Find the string "second" in the records and copy each line where it occurs.

━━━━━━━━

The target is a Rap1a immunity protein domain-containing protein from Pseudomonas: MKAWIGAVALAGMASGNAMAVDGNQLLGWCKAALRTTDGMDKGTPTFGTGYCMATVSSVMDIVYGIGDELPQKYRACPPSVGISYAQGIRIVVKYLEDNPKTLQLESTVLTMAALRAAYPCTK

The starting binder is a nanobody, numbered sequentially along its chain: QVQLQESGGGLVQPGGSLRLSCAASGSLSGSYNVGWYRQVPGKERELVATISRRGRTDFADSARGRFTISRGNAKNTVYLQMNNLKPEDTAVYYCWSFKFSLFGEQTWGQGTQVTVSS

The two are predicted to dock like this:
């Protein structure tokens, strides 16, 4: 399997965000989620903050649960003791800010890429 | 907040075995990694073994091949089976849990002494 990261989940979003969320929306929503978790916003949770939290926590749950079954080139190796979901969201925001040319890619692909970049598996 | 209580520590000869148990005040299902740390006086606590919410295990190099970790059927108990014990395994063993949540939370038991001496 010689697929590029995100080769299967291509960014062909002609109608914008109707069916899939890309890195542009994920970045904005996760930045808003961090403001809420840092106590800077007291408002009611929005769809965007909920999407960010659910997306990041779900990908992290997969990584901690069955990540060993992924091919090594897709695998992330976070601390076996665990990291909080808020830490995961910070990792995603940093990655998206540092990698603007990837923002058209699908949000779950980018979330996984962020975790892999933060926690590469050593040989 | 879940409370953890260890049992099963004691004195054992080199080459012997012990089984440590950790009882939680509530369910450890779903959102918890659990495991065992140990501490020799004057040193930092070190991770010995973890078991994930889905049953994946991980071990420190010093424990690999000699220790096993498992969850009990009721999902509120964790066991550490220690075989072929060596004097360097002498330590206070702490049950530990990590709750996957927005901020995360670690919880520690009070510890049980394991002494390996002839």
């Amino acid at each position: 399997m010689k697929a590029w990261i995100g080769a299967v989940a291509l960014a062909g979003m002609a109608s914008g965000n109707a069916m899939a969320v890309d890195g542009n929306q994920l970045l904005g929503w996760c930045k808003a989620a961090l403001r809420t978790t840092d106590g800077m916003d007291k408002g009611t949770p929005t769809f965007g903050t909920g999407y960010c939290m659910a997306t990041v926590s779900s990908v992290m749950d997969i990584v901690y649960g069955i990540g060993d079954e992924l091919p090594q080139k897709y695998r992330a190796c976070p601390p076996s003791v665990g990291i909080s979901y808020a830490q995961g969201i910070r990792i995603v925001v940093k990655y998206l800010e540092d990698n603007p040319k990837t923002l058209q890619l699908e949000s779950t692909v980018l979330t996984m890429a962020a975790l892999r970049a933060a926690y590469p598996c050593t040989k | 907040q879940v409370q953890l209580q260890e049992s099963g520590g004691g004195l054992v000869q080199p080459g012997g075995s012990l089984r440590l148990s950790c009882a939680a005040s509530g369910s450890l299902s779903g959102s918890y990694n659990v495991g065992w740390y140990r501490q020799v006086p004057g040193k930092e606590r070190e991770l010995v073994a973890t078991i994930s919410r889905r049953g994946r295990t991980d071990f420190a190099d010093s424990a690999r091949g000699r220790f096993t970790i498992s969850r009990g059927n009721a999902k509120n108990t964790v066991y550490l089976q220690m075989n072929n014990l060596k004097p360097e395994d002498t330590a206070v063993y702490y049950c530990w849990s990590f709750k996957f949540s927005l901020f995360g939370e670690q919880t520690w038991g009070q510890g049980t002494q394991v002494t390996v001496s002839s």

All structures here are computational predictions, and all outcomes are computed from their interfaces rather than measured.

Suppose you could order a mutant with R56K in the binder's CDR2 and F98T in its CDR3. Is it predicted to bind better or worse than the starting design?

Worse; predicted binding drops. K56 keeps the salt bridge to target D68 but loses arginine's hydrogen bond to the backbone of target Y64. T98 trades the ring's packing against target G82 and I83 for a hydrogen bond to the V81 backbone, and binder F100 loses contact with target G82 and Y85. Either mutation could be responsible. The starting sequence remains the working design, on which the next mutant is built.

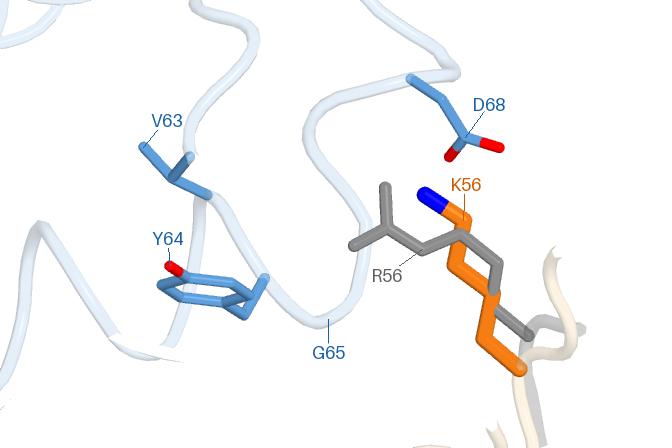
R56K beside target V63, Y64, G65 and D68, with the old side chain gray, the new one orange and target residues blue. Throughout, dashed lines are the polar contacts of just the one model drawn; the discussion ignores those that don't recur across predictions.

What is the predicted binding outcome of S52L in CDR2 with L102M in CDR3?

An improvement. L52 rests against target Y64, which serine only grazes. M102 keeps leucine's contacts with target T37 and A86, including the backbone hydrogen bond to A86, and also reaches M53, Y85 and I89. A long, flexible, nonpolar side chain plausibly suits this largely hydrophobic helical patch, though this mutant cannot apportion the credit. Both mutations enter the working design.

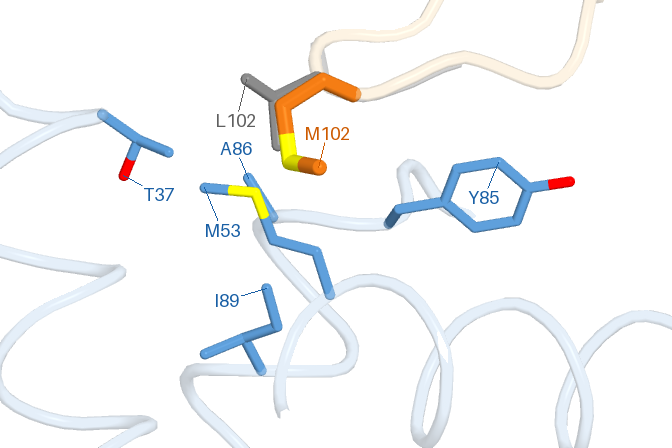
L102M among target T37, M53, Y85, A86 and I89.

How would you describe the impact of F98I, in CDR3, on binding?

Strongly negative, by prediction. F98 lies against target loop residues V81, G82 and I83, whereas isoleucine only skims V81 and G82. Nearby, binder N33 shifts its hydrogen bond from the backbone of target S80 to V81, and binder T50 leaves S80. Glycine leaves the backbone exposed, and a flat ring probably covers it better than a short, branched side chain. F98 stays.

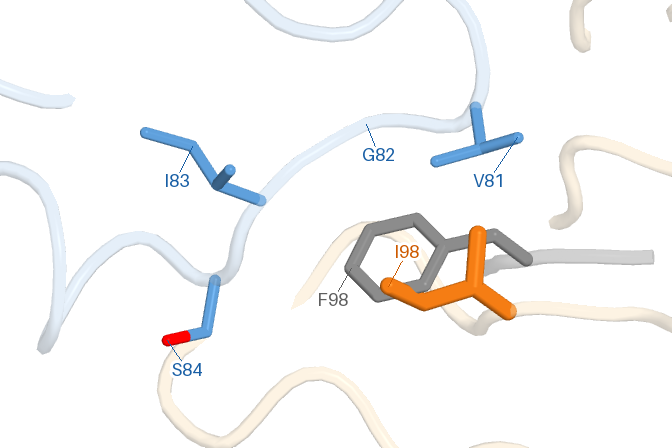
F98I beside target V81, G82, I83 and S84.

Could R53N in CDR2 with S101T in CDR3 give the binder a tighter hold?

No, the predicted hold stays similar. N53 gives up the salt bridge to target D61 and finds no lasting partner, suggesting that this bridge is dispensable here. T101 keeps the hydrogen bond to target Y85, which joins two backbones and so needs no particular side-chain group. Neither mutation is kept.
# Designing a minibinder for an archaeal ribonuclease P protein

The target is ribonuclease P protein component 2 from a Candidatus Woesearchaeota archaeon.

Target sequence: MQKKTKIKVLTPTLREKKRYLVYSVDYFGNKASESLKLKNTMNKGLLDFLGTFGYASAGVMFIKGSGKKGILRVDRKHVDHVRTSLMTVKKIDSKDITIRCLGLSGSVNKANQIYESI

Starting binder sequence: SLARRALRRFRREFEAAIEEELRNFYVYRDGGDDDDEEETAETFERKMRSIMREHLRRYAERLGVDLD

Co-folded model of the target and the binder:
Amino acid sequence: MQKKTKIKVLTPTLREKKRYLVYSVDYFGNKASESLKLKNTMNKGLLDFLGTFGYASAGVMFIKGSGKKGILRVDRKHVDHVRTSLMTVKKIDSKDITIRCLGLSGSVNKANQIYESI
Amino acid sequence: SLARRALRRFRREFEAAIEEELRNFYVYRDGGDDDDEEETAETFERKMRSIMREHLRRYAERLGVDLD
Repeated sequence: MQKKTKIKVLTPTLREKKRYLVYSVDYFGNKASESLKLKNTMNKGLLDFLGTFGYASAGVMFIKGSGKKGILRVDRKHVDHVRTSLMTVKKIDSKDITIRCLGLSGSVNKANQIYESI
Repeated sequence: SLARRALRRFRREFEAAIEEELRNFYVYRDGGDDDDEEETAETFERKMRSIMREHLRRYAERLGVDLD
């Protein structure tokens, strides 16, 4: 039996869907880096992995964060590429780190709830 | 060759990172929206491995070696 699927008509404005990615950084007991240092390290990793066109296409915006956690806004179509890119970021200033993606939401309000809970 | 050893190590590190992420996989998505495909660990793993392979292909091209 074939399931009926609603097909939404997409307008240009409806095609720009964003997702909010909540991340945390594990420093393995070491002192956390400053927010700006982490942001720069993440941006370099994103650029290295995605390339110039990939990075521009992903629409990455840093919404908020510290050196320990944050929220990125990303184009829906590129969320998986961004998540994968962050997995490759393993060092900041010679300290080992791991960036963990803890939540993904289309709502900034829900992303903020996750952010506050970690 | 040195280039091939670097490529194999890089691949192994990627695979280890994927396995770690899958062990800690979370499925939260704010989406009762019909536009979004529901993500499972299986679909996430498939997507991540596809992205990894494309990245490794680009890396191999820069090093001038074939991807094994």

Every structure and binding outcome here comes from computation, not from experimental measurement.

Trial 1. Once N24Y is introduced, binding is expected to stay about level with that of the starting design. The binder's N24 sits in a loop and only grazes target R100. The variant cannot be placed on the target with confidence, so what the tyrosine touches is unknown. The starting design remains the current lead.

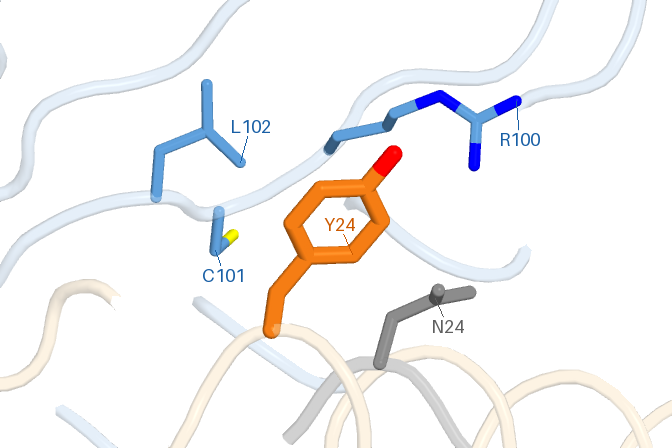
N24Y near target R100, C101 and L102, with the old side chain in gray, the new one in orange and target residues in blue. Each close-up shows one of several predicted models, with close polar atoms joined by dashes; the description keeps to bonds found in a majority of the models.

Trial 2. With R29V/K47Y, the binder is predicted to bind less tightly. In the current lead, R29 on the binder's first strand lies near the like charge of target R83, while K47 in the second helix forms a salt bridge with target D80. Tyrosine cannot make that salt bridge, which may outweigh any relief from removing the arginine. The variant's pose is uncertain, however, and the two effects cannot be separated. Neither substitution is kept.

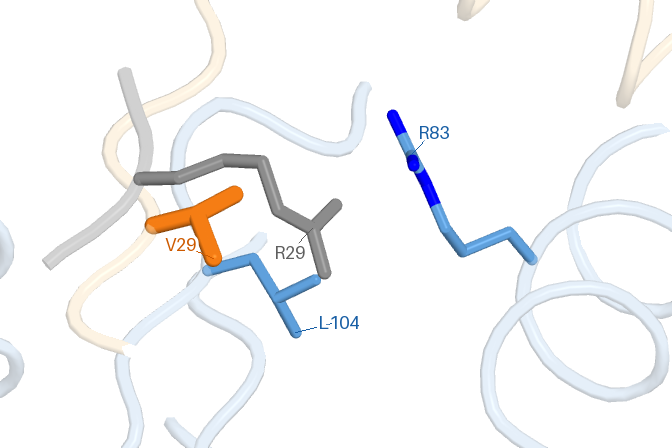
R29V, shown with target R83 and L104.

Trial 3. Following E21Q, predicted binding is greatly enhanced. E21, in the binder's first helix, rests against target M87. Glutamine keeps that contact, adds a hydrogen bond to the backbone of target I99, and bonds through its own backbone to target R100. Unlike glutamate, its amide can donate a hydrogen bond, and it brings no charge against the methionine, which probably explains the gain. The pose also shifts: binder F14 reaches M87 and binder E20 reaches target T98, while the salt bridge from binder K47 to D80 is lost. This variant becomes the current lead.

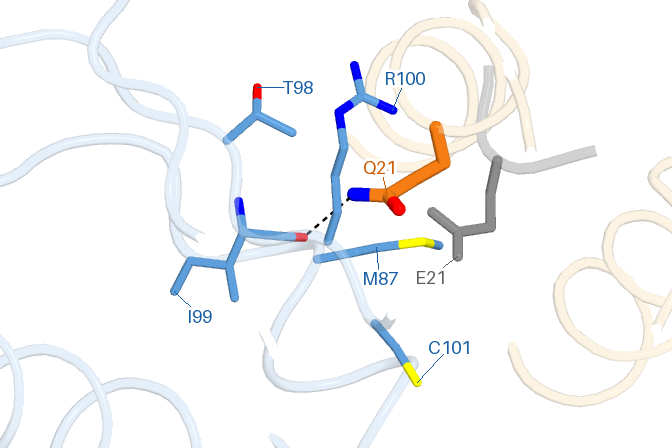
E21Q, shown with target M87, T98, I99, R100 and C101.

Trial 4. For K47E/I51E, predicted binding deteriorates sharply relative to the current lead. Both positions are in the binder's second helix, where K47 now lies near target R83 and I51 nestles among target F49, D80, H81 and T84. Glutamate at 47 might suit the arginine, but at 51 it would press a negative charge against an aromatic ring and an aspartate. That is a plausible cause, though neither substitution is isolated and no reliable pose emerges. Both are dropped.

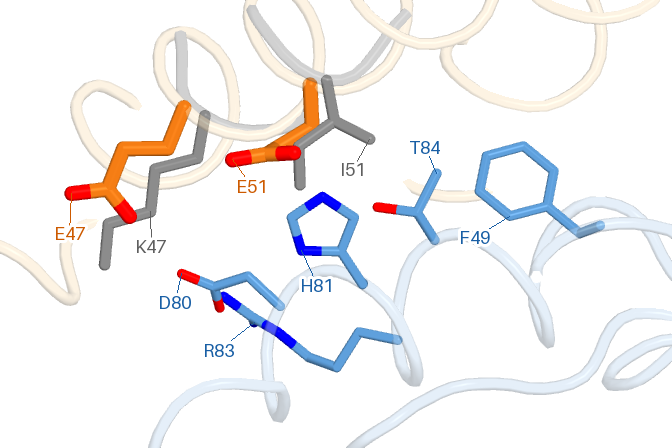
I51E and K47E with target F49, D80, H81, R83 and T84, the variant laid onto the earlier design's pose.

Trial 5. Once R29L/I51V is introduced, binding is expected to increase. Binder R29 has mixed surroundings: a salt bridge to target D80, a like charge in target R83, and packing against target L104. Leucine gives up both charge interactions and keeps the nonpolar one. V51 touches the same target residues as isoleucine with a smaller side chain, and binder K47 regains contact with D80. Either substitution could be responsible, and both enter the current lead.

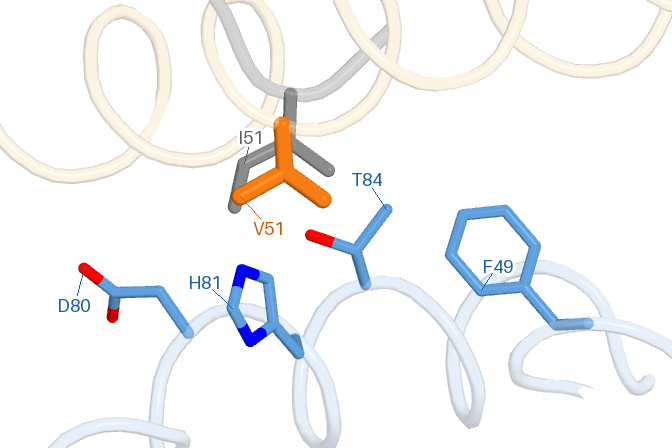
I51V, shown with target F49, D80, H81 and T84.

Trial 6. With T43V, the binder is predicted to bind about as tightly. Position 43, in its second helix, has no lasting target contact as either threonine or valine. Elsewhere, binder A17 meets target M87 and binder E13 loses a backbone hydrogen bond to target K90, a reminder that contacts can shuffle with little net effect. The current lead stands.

━━━━━━━━

◆ Result of the exercise:
Trial 2. With R29V/K47Y, the binder is predicted to bind less tightly. In the current lead, R29 on the binder's first strand lies near the like charge of target R83, while K47 in the second helix forms a salt bridge with target D80. Tyrosine cannot make that salt bridge, which may outweigh any relief from removing the arginine. The variant's pose is uncertain, however, and the two effects cannot be separated. Neither substitution is kept.
Trial 4. For K47E/I51E, predicted binding deteriorates sharply relative to the current lead. Both positions are in the binder's second helix, where K47 now lies near target R83 and I51 nestles among target F49, D80, H81 and T84. Glutamate at 47 might suit the arginine, but at 51 it would press a negative charge against an aromatic ring and an aspartate. That is a plausible cause, though neither substitution is isolated and no reliable pose emerges. Both are dropped.
Trial 6. With T43V, the binder is predicted to bind about as tightly. Position 43, in its second helix, has no lasting target contact as either threonine or valine. Elsewhere, binder A17 meets target M87 and binder E13 loses a backbone hydrogen bond to target K90, a reminder that contacts can shuffle with little net effect. The current lead stands.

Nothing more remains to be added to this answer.